Necessari ulteriori studi
L’analisi presentata a Orlando rafforza ulteriormente i dati di uno studio precedente del gruppo di Schaefer, pubblicato su JAMA Internal Medicine, che ha mostrato come alcuni pazienti trattati con aspirina e warfarin abbiano avuto un maggior numero di episodi emorragici rispetto a quelli in terapia con il solo warfarin. Analogamente a quanto visto nel lavoro presentato all’ASH, i due gruppi di pazienti non hanno mostrato differenze sostanziali nei tassi di infarto, ictus o TEV. Servirebbero ulteriori studi, ha detto Schaefer, per verificare se l‘associazione di DOAC più aspirina sia più sicura di quella con warfarin più aspirina e per confrontare gli eventi emorragici e gli outcome del trattamento con i singoli DOAC.
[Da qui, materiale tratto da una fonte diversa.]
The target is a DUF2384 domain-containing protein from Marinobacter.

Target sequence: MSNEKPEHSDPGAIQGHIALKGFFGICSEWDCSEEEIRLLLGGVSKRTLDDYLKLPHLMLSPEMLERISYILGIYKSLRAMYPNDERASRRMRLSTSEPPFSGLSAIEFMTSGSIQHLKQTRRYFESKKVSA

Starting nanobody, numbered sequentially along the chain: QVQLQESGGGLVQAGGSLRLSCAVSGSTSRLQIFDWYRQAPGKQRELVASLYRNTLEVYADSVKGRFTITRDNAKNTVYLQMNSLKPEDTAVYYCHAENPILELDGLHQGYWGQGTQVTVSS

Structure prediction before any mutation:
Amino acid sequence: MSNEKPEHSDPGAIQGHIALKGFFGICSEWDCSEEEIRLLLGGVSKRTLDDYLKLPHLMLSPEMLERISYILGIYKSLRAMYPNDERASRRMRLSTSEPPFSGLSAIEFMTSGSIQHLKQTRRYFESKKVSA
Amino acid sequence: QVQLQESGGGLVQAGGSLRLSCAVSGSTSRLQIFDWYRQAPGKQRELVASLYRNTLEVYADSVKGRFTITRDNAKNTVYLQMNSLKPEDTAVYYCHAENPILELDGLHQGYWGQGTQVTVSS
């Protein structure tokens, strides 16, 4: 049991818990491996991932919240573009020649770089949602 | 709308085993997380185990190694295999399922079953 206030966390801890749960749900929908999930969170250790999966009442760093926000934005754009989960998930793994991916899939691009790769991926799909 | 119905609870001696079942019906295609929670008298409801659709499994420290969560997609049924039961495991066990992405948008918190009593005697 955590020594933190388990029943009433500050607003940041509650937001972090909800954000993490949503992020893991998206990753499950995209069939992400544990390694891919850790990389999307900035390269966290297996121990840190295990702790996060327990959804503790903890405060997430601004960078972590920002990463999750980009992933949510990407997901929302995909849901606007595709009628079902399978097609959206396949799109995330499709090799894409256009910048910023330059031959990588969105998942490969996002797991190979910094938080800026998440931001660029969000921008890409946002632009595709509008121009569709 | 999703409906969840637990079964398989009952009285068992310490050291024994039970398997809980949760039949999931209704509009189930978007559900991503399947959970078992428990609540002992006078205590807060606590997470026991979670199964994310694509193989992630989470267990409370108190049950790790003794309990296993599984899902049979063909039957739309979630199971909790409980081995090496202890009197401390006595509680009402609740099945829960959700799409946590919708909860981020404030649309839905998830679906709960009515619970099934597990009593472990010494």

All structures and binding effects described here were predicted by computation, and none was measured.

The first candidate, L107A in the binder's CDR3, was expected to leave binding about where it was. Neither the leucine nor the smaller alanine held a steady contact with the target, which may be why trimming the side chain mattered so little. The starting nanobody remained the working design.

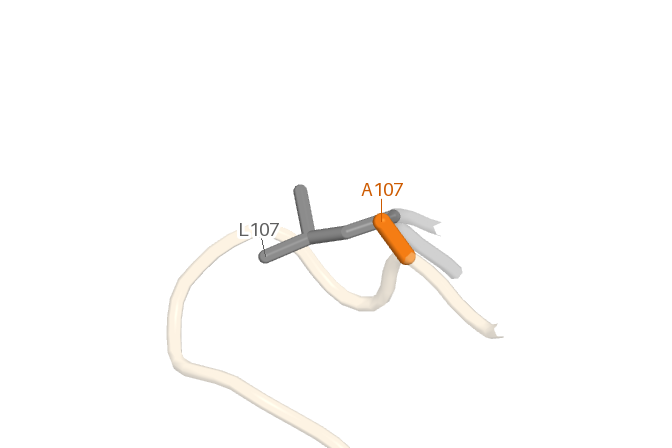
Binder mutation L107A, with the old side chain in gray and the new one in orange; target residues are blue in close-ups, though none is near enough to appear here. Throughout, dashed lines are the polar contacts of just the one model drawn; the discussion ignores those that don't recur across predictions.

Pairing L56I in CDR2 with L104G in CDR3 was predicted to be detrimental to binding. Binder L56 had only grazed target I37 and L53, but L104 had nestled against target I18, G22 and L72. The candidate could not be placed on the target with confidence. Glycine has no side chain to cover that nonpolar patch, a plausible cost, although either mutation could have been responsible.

Sebbene lo studio sia stato condotto solo su pazienti del Michigan, Schaefer ha detto che il mix delle cliniche era rappresentativo di diversi pazienti, diverse regioni geografiche (urbane, extraurbane e rurali) e diversi centri accademici e territoriali. A causa delle dimensioni ridotte dello studio, gli autori non sono stati in grado di valutare completamente le differenze negli outcome relativi al TEV o di valutare alcuni importanti sottogruppi, compresi quelli che potrebbero trarre beneficio dall’aggiunta di aspirina.
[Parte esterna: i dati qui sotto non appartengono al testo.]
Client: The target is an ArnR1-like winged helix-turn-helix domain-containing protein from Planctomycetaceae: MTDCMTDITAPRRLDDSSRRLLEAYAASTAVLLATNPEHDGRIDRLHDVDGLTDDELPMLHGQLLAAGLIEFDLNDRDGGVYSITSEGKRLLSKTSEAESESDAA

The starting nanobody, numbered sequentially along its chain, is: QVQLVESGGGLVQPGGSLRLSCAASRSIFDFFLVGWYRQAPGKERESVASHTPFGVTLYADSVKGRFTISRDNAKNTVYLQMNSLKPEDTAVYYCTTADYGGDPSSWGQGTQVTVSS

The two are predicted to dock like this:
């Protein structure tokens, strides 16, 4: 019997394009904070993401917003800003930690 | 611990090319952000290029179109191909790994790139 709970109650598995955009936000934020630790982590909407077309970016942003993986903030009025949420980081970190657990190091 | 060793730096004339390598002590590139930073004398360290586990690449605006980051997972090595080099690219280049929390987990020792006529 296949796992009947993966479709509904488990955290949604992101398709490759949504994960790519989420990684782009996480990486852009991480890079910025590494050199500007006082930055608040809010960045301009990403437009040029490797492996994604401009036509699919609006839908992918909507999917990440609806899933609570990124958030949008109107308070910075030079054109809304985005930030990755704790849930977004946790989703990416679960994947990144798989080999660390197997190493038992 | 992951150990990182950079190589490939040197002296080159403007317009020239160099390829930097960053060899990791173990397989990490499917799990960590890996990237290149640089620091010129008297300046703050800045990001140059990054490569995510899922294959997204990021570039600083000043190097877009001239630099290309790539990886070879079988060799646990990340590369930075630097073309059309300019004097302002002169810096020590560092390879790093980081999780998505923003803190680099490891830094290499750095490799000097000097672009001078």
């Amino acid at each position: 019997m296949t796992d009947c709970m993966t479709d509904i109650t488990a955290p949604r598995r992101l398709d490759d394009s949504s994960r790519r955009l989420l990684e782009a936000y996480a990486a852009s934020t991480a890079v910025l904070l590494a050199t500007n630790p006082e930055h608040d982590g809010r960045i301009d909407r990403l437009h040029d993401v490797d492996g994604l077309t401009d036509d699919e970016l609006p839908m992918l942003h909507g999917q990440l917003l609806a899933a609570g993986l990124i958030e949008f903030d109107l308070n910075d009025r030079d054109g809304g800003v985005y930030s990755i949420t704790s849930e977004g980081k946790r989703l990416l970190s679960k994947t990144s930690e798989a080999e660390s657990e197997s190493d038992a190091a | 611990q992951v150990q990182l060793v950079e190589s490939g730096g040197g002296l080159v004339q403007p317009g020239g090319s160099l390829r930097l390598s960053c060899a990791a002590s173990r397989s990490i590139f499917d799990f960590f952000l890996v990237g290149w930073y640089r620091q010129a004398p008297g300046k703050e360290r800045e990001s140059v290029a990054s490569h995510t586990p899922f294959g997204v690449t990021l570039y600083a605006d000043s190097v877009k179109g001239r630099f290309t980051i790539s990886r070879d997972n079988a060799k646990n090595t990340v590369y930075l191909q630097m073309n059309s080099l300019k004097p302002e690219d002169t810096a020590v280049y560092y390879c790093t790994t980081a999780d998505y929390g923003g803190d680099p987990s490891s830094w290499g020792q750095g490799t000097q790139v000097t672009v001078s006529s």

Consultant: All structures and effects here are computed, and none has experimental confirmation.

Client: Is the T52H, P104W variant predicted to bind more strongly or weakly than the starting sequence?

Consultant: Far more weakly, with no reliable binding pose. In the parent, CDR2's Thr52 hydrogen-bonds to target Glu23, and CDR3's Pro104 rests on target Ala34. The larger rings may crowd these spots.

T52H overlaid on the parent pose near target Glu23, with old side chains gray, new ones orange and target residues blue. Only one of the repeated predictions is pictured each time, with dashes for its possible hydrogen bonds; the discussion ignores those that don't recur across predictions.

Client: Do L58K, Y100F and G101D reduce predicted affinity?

In generale, ha concluso Schaefer, «questi risultati devono essere confermati in studi più ampi, ma fino a quando tali dati non saranno disponibili, medici e pazienti dovrebbero continuare a bilanciare i rischi e i benefici relativi dell’aggiunta di aspirina al DOAC. Nei prossimi studi si dovranno valutare i sottogruppi chiave, per vedere se una particolare popolazione può beneficiare della terapia di combinazione rispetto al DOAC in monoterapia».